PROMPT: From the entries below, write out exactly the lines between the line holding "Would a variant" and the line holding "Co-folded model of", inclusive, excluding any pictures.

(Data excerpts)
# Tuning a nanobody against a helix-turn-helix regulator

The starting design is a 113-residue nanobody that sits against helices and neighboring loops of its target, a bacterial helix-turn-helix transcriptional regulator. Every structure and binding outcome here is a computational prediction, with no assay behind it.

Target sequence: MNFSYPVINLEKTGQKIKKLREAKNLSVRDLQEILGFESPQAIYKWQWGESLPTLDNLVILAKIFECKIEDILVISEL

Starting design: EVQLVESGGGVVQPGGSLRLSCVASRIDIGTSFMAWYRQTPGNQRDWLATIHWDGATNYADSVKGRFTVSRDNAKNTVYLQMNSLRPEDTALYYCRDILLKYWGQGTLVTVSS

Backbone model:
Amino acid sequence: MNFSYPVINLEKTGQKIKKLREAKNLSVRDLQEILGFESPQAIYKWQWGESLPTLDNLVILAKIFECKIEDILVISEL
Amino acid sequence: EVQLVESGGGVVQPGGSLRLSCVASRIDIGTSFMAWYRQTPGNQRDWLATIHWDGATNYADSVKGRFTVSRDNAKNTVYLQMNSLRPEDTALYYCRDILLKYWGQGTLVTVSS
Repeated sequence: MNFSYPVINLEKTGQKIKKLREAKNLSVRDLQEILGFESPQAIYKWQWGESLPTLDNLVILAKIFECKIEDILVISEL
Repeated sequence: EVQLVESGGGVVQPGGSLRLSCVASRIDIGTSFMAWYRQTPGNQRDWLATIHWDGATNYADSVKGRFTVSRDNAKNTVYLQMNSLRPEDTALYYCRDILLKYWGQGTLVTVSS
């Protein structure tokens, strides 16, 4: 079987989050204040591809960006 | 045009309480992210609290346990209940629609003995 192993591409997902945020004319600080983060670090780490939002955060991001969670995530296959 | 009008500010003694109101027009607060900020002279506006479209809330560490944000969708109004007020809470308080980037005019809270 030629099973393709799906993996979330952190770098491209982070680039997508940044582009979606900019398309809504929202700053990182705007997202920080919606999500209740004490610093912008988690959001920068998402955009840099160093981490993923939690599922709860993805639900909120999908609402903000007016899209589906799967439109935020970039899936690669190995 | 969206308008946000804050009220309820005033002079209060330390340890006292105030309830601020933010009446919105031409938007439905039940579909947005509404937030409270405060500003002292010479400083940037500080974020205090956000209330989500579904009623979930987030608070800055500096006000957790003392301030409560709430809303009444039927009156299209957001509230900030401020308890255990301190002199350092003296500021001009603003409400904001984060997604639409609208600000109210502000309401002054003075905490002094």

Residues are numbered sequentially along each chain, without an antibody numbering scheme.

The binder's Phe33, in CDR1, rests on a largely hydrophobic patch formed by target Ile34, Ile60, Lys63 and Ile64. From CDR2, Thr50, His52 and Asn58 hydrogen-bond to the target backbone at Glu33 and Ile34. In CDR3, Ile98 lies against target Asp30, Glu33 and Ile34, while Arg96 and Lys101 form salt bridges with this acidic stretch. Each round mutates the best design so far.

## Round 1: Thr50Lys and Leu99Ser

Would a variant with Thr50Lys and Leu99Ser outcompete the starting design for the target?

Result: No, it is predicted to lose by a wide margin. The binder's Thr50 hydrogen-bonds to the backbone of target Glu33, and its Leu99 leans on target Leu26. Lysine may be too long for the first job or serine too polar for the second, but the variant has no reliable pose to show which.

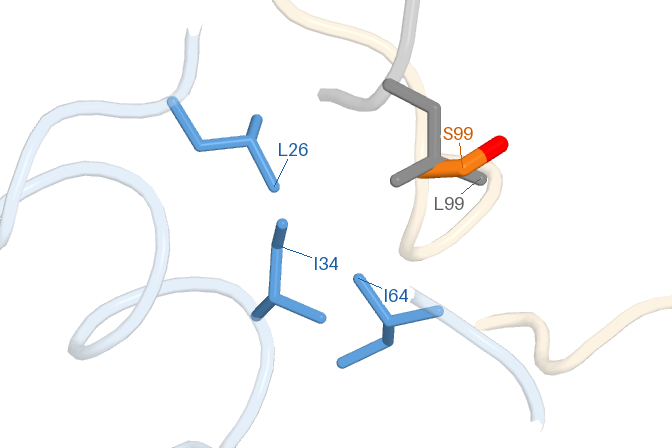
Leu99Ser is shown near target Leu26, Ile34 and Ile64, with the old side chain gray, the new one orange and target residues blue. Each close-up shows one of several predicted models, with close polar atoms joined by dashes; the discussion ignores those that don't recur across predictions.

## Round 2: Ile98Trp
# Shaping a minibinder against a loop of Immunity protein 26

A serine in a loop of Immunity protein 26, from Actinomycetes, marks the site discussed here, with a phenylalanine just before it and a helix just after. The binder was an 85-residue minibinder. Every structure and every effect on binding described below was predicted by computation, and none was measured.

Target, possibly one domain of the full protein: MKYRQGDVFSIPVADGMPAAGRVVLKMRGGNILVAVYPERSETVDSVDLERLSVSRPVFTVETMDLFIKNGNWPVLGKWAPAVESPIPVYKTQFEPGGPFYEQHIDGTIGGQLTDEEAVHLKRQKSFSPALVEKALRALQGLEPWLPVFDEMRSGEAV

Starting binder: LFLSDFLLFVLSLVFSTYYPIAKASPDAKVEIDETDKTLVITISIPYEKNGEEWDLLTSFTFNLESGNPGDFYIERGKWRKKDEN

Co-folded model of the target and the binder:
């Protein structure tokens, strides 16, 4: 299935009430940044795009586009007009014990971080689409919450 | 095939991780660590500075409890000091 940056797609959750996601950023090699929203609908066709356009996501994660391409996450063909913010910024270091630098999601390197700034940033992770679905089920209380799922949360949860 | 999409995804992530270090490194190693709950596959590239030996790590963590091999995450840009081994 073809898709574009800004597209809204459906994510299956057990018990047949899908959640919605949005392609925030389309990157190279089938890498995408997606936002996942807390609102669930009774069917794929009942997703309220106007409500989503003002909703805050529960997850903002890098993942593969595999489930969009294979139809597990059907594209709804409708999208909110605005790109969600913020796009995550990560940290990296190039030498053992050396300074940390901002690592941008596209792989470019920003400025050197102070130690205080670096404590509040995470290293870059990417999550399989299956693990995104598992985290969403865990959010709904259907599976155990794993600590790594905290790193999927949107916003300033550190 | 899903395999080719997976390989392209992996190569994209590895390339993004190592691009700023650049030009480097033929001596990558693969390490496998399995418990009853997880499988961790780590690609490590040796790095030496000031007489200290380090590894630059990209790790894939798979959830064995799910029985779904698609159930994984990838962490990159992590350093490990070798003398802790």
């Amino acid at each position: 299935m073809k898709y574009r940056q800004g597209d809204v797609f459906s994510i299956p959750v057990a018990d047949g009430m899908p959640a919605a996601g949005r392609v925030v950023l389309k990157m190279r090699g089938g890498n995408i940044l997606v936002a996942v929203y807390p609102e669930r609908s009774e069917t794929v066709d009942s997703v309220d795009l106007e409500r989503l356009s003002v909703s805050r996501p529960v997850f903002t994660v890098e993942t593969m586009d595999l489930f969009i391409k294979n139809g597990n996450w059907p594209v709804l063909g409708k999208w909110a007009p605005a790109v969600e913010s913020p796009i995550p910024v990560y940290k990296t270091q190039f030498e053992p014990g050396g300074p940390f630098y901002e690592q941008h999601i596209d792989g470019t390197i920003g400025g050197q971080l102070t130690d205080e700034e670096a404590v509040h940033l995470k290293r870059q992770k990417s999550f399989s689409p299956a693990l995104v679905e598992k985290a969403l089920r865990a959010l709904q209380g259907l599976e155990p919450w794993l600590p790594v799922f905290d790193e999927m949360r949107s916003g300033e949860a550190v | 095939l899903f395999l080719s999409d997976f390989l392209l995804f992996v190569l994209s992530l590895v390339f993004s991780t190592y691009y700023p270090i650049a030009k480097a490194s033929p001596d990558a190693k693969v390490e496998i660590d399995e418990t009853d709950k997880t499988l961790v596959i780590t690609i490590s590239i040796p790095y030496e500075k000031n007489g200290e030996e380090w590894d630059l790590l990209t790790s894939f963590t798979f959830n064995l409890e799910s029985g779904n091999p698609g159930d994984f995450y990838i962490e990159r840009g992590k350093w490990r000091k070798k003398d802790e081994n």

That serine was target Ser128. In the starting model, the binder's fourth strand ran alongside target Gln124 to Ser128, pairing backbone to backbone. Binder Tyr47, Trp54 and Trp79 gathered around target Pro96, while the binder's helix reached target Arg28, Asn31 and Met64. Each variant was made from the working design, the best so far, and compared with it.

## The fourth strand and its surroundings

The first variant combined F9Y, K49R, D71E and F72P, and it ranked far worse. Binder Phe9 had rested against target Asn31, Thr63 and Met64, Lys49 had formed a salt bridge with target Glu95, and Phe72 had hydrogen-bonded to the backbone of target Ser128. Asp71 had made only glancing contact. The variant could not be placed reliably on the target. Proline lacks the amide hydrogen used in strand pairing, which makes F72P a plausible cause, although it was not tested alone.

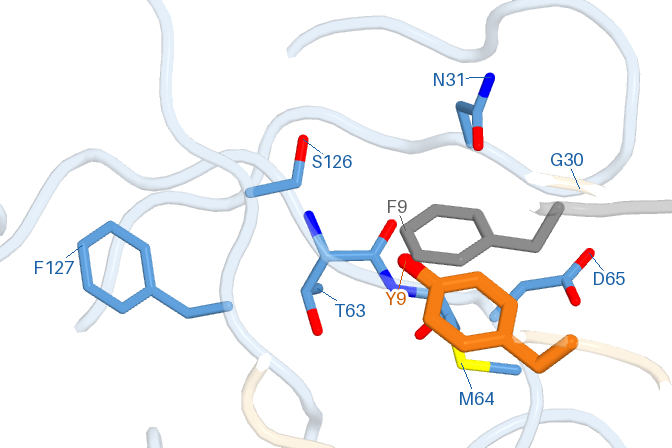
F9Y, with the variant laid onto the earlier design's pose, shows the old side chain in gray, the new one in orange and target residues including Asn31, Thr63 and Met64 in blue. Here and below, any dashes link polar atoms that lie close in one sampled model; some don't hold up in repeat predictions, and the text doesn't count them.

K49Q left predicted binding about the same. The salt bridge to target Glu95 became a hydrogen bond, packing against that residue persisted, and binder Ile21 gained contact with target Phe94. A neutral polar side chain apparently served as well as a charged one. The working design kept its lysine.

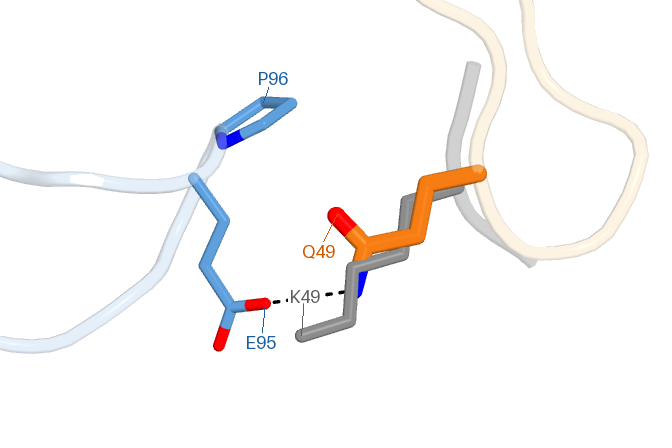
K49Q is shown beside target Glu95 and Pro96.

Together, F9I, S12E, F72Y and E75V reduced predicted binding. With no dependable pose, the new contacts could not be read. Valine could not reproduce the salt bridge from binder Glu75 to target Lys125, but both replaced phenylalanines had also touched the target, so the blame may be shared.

OUTPUT FOR THIS TASK:
Would a variant with Thr50Lys and Leu99Ser outcompete the starting design for the target?

Result: No, it is predicted to lose by a wide margin. The binder's Thr50 hydrogen-bonds to the backbone of target Glu33, and its Leu99 leans on target Leu26. Lysine may be too long for the first job or serine too polar for the second, but the variant has no reliable pose to show which.

Leu99Ser is shown near target Leu26, Ile34 and Ile64, with the old side chain gray, the new one orange and target residues blue. Each close-up shows one of several predicted models, with close polar atoms joined by dashes; the discussion ignores those that don't recur across predictions.

## Round 2: Ile98Trp
# Shaping a minibinder against a loop of Immunity protein 26

A serine in a loop of Immunity protein 26, from Actinomycetes, marks the site discussed here, with a phenylalanine just before it and a helix just after. The binder was an 85-residue minibinder. Every structure and every effect on binding described below was predicted by computation, and none was measured.

Target, possibly one domain of the full protein: MKYRQGDVFSIPVADGMPAAGRVVLKMRGGNILVAVYPERSETVDSVDLERLSVSRPVFTVETMDLFIKNGNWPVLGKWAPAVESPIPVYKTQFEPGGPFYEQHIDGTIGGQLTDEEAVHLKRQKSFSPALVEKALRALQGLEPWLPVFDEMRSGEAV

Starting binder: LFLSDFLLFVLSLVFSTYYPIAKASPDAKVEIDETDKTLVITISIPYEKNGEEWDLLTSFTFNLESGNPGDFYIERGKWRKKDEN

Co-folded model of the target and the binder:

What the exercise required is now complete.